Takuji Hamanaka, “Windows in a Foreign Shore” (2019), cut and pasted monochrome woodblock, printed papers, mounted on museum board, 32 x 25 1/2 inches

In addition to reviving a 19th-century woodcutting technique, Hamanaka has expanded the domain of Op Art, complicating what Richard Anuszkiewicz, Bridget Riley, and Julian Stanczak did with pulsating visual effects and sharp graphic contrasts.

Hamanka’s color contrasts are subtle and each color is a gradation, rather than a solid shape. Essentially, he has taken the primary ingredients of Op (large forms and rhythmic visual repetitions) and turned them into smaller sections and interrupted, gradated patterns. The effect is the opposite of what happens when you look at a crisply colored painting by Riley or Anuszkiewicz. In Hamanaka’s works, the shapes hover between coming into sharper focus and fading from view. Examining the surface, you begin to get lost in the looking. That state of getting lost happens differently in each work.

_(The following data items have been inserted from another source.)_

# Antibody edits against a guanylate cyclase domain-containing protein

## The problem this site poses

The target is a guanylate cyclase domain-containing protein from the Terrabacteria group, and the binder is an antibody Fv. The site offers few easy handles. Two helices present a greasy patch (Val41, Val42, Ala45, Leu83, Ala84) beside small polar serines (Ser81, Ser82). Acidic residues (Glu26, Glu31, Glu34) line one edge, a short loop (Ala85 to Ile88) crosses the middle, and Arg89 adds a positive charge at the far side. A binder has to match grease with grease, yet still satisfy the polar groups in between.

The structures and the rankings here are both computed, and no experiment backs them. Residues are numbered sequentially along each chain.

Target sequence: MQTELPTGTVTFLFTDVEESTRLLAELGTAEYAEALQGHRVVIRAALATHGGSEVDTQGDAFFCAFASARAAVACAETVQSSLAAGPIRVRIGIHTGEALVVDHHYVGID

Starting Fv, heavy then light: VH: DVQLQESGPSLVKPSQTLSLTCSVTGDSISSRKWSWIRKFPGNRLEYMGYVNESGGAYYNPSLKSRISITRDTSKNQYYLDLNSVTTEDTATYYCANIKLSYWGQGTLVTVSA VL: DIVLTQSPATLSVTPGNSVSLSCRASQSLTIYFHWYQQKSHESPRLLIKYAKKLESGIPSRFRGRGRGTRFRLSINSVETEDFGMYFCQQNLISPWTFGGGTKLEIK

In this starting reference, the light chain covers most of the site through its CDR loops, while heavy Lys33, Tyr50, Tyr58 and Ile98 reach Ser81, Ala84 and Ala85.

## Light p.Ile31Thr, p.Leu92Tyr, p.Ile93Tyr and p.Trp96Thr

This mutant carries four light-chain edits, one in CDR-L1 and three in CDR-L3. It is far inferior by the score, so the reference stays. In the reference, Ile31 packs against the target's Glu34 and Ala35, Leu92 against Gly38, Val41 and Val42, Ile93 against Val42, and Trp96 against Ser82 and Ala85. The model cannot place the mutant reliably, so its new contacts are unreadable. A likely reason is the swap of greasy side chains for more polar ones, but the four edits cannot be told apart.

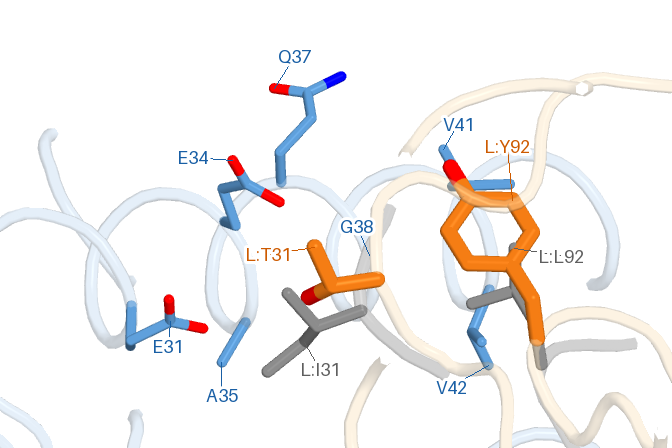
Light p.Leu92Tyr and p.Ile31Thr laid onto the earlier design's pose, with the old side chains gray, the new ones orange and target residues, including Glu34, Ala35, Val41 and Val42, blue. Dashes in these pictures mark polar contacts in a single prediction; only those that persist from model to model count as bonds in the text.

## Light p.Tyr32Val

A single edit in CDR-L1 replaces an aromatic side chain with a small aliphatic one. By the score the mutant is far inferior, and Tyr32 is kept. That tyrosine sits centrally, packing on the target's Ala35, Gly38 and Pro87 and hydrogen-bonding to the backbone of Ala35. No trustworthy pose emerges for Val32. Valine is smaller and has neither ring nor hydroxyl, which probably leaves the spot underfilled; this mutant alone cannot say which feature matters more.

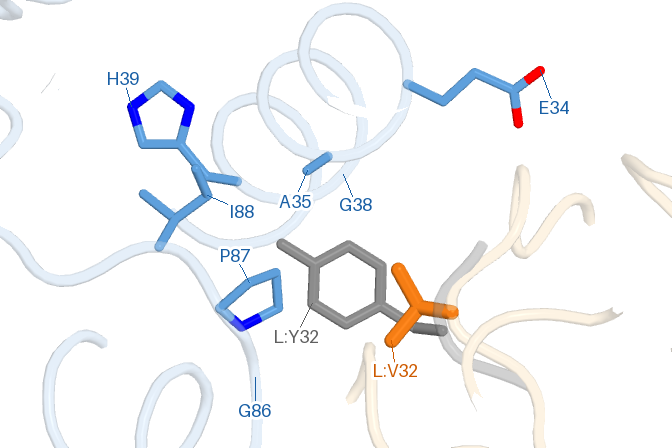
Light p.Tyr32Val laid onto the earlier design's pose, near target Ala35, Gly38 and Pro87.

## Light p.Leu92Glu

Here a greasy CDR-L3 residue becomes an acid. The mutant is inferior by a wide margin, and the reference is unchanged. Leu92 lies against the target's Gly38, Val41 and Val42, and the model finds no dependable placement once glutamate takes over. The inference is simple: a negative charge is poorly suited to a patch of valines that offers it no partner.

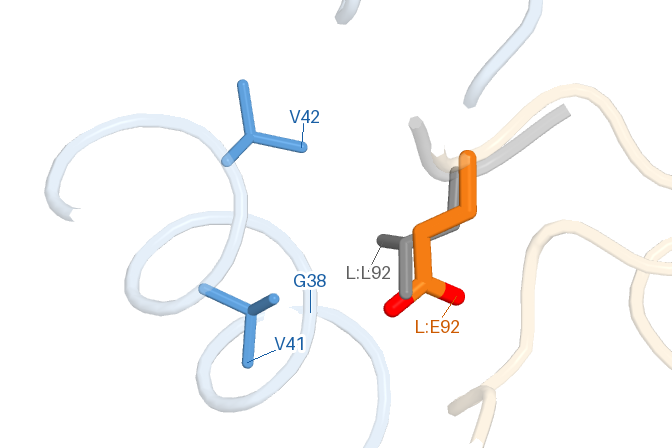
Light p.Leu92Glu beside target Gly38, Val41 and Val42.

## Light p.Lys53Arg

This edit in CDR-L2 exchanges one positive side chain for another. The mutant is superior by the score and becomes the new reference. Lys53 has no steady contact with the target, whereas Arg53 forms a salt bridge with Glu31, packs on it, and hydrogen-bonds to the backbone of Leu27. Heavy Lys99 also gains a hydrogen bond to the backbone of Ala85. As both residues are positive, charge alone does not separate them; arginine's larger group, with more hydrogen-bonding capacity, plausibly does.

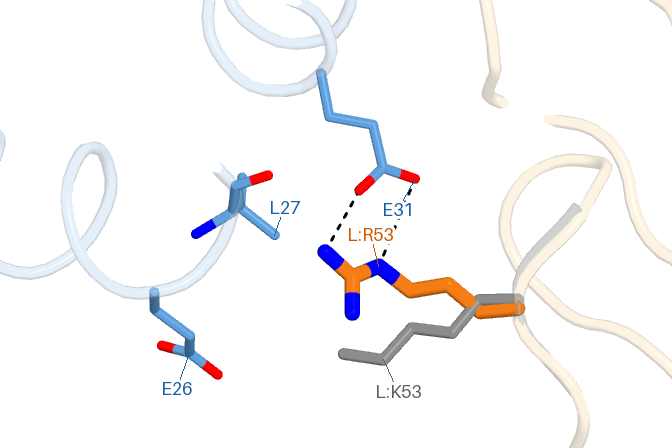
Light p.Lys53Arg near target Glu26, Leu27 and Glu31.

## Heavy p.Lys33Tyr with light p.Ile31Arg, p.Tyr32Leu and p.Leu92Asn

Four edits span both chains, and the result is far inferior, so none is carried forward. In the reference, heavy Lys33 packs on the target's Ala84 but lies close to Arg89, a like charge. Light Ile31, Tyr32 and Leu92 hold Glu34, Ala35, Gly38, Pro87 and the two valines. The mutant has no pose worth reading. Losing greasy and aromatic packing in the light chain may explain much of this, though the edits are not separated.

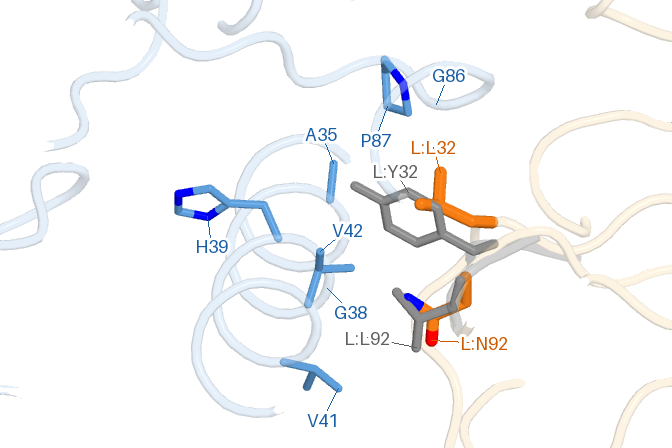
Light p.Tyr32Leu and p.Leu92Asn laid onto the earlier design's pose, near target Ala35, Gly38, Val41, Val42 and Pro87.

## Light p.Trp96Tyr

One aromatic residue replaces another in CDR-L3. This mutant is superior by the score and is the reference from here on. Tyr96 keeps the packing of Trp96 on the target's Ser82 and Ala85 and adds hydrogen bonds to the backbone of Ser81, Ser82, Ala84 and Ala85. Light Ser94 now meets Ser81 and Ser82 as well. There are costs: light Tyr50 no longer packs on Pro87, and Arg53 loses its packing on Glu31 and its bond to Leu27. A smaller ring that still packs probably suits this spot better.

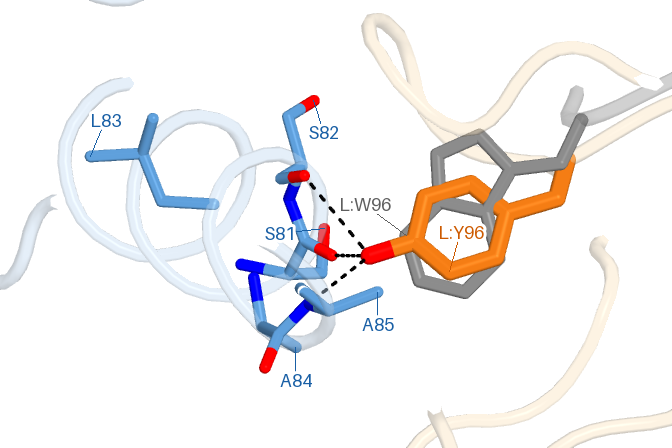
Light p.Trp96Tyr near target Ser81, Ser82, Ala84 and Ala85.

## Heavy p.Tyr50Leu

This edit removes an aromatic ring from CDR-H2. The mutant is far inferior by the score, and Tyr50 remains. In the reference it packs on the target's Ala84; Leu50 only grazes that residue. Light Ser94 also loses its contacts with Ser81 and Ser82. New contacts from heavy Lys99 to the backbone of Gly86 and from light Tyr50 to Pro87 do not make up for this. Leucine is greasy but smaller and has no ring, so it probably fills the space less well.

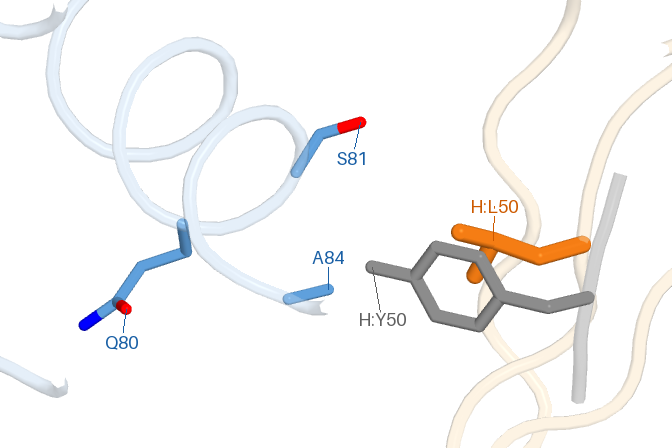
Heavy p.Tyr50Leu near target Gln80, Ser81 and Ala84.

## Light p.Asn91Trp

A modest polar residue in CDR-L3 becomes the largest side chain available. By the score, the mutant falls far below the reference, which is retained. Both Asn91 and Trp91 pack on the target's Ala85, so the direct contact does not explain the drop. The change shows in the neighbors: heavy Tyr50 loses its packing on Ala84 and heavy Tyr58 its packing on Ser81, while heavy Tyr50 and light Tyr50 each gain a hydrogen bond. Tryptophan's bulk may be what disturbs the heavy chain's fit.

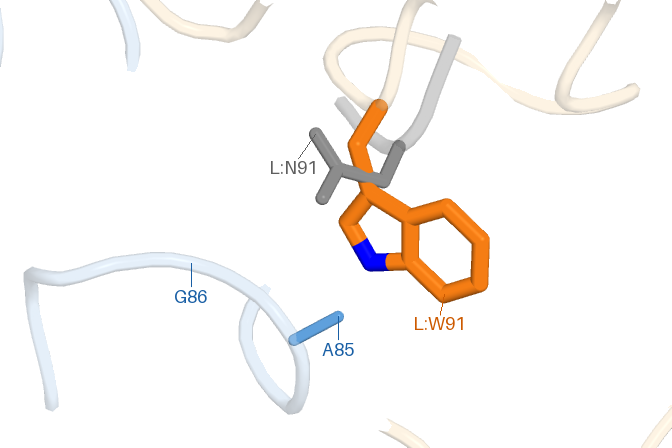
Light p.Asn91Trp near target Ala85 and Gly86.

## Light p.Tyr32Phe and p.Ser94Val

In “Windows in a Foreign Shore” (2019), the shift between figure and ground never settles into something fixed. The eye keeps moving around the surface, trying to decide whether it is the open tubular parallelograms or the negative shapes inside of them that anchor the composition. Again, Hamanaka pulls off the impossible: he combines repetition and disruption so smoothly that you cannot find the seam between the two. The effect is spellbinding and unsettling. At times, the forms seem to exist in a state of blur. I don’t know of another artist who attains this reverberating visual state.

Takuji Hamanaka is on view at Kristen Lorello (195 Chrystie Street, Lobby (between Rivington and Stanton), Lower East Side, Manhattan) though today.